We’ll set up some training data for a fully connected neural network, and train the model on that data. Then, we’ll look at how the accuracy decreases as the number of epochs increase.
Instructor: [00:02] Import numpy as np. Then we can define our array of inputs, which we will call Xtrain, and outputs, which we will call Ytrain. They will both be NumPy arrays.
[00:13] The content should be the examples of our inputs and outputs that the network will use to learn its weights and biases. Our model is defined to take four numbers as inputs. We'll define several input examples, which will each be an array containing four numbers.
[00:30] We want the network to learn how to take the mean of the four inputs. That means our output Y values will be the mean of each of the rows from the X inputs. Notice that the Y values are all arrays, even though they each contain only one element.
[00:44] That's because the network expects the inputs and outputs to be arrays, no matter how many elements they contain. We have a set of inputs, and each input has a matching output value, which in this case is the mean of all the inputs.
[00:58] To train the network on our sample data, we'll call the fit method of the model.

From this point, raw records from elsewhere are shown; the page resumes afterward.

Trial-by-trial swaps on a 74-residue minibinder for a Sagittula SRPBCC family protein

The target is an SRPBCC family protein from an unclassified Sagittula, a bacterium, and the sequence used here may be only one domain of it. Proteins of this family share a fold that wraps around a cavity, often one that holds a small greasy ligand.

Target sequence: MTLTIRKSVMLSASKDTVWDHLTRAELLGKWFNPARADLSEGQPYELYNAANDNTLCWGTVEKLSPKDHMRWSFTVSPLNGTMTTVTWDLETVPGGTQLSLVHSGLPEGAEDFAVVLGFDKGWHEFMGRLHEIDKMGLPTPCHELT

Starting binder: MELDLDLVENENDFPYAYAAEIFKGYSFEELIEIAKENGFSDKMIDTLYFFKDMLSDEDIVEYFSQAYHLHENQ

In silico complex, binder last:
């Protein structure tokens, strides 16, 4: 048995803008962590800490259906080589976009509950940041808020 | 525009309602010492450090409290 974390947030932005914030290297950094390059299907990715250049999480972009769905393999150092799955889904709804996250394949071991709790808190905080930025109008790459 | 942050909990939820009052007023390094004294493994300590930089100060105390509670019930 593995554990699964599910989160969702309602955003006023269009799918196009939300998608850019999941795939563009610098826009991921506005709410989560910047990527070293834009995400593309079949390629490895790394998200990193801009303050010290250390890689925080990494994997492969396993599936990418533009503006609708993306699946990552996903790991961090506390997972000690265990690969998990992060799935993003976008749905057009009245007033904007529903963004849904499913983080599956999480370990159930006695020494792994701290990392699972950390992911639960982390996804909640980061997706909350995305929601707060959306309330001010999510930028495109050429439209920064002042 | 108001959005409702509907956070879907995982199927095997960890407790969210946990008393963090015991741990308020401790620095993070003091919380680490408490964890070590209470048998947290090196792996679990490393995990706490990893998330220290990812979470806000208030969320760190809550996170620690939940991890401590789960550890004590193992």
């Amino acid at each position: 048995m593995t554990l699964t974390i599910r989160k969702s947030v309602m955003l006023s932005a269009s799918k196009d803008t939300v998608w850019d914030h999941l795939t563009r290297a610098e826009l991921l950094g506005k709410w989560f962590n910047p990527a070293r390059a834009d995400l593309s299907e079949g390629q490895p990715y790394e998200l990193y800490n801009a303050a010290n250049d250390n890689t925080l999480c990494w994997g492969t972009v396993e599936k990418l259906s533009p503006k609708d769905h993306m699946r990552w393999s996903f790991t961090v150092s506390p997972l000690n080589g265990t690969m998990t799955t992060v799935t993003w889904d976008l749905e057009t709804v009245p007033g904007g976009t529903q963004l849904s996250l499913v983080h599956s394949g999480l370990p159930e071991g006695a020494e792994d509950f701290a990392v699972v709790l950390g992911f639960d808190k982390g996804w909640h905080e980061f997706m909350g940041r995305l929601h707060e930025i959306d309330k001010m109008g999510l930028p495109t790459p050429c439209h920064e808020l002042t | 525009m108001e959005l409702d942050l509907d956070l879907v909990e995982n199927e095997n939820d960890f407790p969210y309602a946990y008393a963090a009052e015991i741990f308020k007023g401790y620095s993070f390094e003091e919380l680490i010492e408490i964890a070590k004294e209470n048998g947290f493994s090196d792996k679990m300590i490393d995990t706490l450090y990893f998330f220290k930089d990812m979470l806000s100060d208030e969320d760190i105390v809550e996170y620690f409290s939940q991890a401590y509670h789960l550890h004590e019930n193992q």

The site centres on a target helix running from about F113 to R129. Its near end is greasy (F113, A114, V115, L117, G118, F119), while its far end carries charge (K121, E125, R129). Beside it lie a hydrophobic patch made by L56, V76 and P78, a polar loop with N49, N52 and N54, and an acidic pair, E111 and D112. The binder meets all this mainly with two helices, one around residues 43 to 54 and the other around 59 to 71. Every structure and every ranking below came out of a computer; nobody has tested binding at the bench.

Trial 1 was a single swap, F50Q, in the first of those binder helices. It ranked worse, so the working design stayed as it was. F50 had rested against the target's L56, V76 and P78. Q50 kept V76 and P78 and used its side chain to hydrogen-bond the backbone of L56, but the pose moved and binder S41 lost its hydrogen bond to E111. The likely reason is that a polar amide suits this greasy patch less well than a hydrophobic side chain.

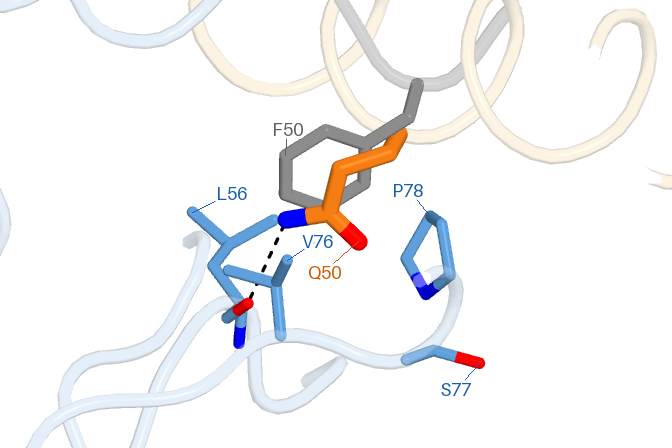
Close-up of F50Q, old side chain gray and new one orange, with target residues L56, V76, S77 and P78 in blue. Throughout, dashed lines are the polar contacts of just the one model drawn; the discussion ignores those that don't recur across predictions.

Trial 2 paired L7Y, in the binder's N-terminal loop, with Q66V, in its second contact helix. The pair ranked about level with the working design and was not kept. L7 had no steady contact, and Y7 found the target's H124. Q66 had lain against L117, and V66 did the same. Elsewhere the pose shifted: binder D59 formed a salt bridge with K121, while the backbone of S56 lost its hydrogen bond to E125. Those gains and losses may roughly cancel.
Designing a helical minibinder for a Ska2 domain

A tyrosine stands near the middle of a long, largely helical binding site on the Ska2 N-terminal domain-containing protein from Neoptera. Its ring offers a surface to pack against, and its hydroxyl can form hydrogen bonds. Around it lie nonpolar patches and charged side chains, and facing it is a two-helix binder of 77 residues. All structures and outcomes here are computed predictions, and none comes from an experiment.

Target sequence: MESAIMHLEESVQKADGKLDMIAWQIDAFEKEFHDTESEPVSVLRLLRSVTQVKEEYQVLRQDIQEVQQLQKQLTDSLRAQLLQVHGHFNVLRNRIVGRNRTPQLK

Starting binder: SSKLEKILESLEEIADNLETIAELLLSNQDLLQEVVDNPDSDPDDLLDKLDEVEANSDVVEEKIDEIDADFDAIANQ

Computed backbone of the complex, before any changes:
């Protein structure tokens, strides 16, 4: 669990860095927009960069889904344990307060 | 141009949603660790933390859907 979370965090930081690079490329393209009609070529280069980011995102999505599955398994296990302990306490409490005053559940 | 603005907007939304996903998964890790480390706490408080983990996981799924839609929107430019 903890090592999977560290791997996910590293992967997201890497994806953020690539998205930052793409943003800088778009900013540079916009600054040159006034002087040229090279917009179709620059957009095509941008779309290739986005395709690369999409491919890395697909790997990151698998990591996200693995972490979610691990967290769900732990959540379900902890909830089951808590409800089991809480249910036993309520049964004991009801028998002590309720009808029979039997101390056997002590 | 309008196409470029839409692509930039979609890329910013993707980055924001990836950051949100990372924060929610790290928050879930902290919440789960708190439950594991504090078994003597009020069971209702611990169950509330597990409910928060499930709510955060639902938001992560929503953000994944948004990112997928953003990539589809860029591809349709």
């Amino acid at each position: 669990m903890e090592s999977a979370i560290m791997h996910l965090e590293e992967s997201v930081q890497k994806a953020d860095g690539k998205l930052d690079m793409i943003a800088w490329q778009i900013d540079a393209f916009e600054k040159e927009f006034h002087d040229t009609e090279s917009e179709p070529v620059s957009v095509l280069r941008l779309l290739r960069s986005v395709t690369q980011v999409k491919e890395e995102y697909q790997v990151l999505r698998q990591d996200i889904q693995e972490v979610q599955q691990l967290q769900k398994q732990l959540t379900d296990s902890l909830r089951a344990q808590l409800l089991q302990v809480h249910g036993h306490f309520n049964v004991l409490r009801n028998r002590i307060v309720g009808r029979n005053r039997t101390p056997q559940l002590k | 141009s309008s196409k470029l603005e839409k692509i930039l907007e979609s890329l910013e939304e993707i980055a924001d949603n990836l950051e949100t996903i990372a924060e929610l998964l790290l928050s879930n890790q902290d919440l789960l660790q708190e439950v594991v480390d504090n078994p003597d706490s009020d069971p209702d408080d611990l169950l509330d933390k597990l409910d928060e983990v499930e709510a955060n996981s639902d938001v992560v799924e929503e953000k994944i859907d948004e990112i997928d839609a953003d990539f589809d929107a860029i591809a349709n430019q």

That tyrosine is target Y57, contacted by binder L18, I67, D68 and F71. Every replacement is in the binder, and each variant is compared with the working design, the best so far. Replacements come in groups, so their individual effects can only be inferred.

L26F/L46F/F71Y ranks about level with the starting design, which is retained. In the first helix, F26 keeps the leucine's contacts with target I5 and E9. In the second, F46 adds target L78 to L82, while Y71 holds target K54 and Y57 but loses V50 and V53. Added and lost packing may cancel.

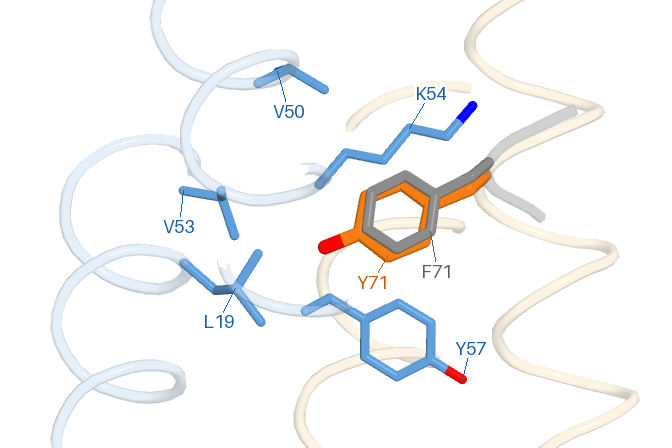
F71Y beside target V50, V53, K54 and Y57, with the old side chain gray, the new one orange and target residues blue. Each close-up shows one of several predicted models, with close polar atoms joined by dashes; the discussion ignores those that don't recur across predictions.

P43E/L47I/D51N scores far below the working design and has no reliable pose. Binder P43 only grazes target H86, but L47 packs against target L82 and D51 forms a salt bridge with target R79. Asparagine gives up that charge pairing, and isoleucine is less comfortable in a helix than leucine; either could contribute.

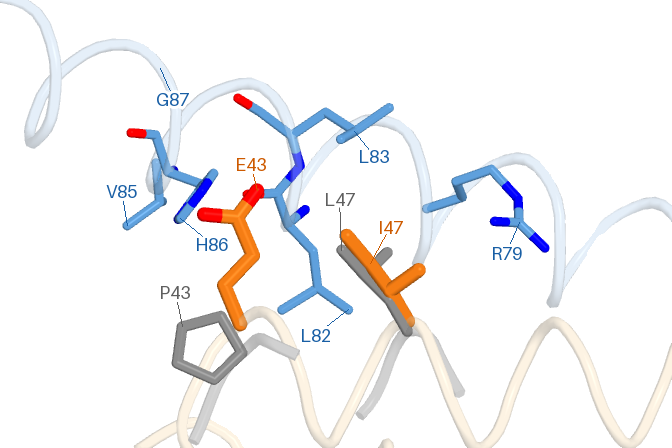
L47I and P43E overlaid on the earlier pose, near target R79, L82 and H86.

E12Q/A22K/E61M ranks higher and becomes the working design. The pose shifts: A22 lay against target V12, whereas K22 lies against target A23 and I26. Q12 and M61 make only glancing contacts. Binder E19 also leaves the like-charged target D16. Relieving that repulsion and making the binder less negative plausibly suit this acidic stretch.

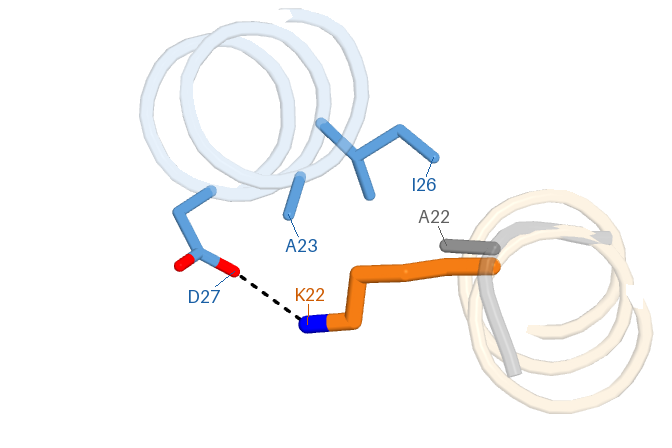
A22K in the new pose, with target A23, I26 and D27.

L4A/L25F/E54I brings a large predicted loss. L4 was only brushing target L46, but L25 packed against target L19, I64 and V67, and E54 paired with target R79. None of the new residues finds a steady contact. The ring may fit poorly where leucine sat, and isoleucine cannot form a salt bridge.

The only required argument to train the model are the input X values and the output Y values, but there are several optional parameters that we can specify.
[01:12] First, because we only have six input data points, we should pick a batch size that is smaller than that number. We'll define a batch size of 2. Normally, you would have a lot more data, so you could set your batch size to a more common 32, 64, or 256.
[01:28] Next, we'll set the number of epochs to 100. An epoch represents how many times the network will loop through the entire data set. The more epochs you set here, the better the network accuracy will be, but the longer it will take to train.
[01:42] Finally, we'll set verbose to 1, which will allow us to see the loss at every epoch. Then in the command line, we can run our file by typing python neuralnet.py.
[01:54] The neural net has trained. If we scroll to the top of the output, we can see the training start with the first epoch. The loss here is what we're looking to reduce. It starts very high at the beginning because the network is initialized with random weights.
[02:09] It's just totally guessing what the answer should be. With every training step, we want to see the loss go down further and further, until at last we see the loss start to flatten out.
[02:20] If we keep training with more epochs, we should start to see this number go down even further. Already, after only 100, we have a fairly low loss, which represents the mean squared error between the actual Y values and the predicted values from our network.